**ASSIGNMENT:** Each record below is to be copied exactly; the pictures are to be omitted.
=== DATA UNDER STUDY ===
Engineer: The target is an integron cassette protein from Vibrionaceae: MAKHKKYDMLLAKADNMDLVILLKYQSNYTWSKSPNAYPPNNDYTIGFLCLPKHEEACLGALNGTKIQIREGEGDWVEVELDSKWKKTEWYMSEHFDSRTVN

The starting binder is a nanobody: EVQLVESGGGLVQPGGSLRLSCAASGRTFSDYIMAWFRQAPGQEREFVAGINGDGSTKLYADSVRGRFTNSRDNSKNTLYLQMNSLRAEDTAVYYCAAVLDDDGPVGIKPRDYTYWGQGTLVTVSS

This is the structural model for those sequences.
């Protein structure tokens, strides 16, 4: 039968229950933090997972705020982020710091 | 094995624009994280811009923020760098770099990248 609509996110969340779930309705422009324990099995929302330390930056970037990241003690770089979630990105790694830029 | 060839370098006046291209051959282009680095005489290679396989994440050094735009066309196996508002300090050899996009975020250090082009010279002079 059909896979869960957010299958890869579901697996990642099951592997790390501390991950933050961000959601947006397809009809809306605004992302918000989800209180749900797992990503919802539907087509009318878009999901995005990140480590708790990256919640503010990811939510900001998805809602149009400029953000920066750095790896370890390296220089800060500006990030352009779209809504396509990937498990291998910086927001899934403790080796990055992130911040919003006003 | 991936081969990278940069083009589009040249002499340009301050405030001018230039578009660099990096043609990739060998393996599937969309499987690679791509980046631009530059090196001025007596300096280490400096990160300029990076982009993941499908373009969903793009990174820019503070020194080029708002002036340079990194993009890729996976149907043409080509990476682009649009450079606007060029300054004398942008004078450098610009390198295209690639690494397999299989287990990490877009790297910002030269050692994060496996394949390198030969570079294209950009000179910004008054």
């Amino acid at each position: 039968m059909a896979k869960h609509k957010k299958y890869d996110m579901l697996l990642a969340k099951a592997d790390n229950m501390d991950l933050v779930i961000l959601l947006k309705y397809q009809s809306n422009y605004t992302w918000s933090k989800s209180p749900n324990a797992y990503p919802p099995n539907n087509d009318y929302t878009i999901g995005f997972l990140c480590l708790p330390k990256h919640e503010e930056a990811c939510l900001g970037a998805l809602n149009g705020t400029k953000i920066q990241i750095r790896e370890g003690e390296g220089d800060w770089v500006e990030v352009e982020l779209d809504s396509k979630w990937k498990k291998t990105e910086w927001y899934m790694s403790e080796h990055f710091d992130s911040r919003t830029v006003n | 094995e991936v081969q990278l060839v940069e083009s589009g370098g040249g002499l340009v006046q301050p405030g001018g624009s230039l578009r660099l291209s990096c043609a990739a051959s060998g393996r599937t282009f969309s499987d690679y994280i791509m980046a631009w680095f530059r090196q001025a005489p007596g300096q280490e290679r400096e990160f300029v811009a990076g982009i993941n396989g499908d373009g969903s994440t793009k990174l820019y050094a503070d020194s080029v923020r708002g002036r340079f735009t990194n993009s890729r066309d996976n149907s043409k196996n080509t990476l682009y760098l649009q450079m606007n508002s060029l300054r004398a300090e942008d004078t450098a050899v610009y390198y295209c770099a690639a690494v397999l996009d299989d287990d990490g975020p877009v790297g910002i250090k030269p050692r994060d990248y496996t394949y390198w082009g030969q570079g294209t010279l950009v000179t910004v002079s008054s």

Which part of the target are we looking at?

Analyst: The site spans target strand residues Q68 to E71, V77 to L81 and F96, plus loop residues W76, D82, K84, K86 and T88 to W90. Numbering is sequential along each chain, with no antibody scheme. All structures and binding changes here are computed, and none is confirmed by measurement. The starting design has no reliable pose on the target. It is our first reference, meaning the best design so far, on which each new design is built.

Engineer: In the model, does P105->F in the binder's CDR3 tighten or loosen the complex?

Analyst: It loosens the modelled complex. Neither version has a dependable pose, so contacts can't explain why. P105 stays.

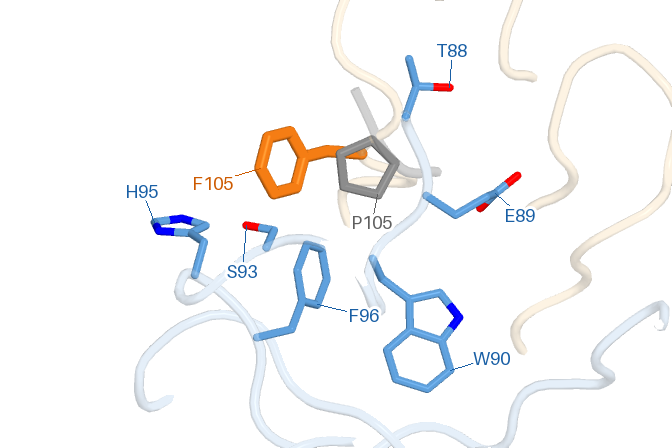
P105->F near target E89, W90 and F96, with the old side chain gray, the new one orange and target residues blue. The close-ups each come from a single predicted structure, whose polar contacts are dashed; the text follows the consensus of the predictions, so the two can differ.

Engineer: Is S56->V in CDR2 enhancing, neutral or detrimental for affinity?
===
**ANSWER SECTION:**
Engineer: The target is an integron cassette protein from Vibrionaceae: MAKHKKYDMLLAKADNMDLVILLKYQSNYTWSKSPNAYPPNNDYTIGFLCLPKHEEACLGALNGTKIQIREGEGDWVEVELDSKWKKTEWYMSEHFDSRTVN

The starting binder is a nanobody: EVQLVESGGGLVQPGGSLRLSCAASGRTFSDYIMAWFRQAPGQEREFVAGINGDGSTKLYADSVRGRFTNSRDNSKNTLYLQMNSLRAEDTAVYYCAAVLDDDGPVGIKPRDYTYWGQGTLVTVSS

This is the structural model for those sequences.
């Protein structure tokens, strides 16, 4: 039968229950933090997972705020982020710091 | 094995624009994280811009923020760098770099990248 609509996110969340779930309705422009324990099995929302330390930056970037990241003690770089979630990105790694830029 | 060839370098006046291209051959282009680095005489290679396989994440050094735009066309196996508002300090050899996009975020250090082009010279002079 059909896979869960957010299958890869579901697996990642099951592997790390501390991950933050961000959601947006397809009809809306605004992302918000989800209180749900797992990503919802539907087509009318878009999901995005990140480590708790990256919640503010990811939510900001998805809602149009400029953000920066750095790896370890390296220089800060500006990030352009779209809504396509990937498990291998910086927001899934403790080796990055992130911040919003006003 | 991936081969990278940069083009589009040249002499340009301050405030001018230039578009660099990096043609990739060998393996599937969309499987690679791509980046631009530059090196001025007596300096280490400096990160300029990076982009993941499908373009969903793009990174820019503070020194080029708002002036340079990194993009890729996976149907043409080509990476682009649009450079606007060029300054004398942008004078450098610009390198295209690639690494397999299989287990990490877009790297910002030269050692994060496996394949390198030969570079294209950009000179910004008054």
């Amino acid at each position: 039968m059909a896979k869960h609509k957010k299958y890869d996110m579901l697996l990642a969340k099951a592997d790390n229950m501390d991950l933050v779930i961000l959601l947006k309705y397809q009809s809306n422009y605004t992302w918000s933090k989800s209180p749900n324990a797992y990503p919802p099995n539907n087509d009318y929302t878009i999901g995005f997972l990140c480590l708790p330390k990256h919640e503010e930056a990811c939510l900001g970037a998805l809602n149009g705020t400029k953000i920066q990241i750095r790896e370890g003690e390296g220089d800060w770089v500006e990030v352009e982020l779209d809504s396509k979630w990937k498990k291998t990105e910086w927001y899934m790694s403790e080796h990055f710091d992130s911040r919003t830029v006003n | 094995e991936v081969q990278l060839v940069e083009s589009g370098g040249g002499l340009v006046q301050p405030g001018g624009s230039l578009r660099l291209s990096c043609a990739a051959s060998g393996r599937t282009f969309s499987d690679y994280i791509m980046a631009w680095f530059r090196q001025a005489p007596g300096q280490e290679r400096e990160f300029v811009a990076g982009i993941n396989g499908d373009g969903s994440t793009k990174l820019y050094a503070d020194s080029v923020r708002g002036r340079f735009t990194n993009s890729r066309d996976n149907s043409k196996n080509t990476l682009y760098l649009q450079m606007n508002s060029l300054r004398a300090e942008d004078t450098a050899v610009y390198y295209c770099a690639a690494v397999l996009d299989d287990d990490g975020p877009v790297g910002i250090k030269p050692r994060d990248y496996t394949y390198w082009g030969q570079g294209t010279l950009v000179t910004v002079s008054s």

Which part of the target are we looking at?

Analyst: The site spans target strand residues Q68 to E71, V77 to L81 and F96, plus loop residues W76, D82, K84, K86 and T88 to W90. Numbering is sequential along each chain, with no antibody scheme. All structures and binding changes here are computed, and none is confirmed by measurement. The starting design has no reliable pose on the target. It is our first reference, meaning the best design so far, on which each new design is built.

Engineer: In the model, does P105->F in the binder's CDR3 tighten or loosen the complex?

Analyst: It loosens the modelled complex. Neither version has a dependable pose, so contacts can't explain why. P105 stays.

P105->F near target E89, W90 and F96, with the old side chain gray, the new one orange and target residues blue. The close-ups each come from a single predicted structure, whose polar contacts are dashed; the text follows the consensus of the predictions, so the two can differ.

Engineer: Is S56->V in CDR2 enhancing, neutral or detrimental for affinity?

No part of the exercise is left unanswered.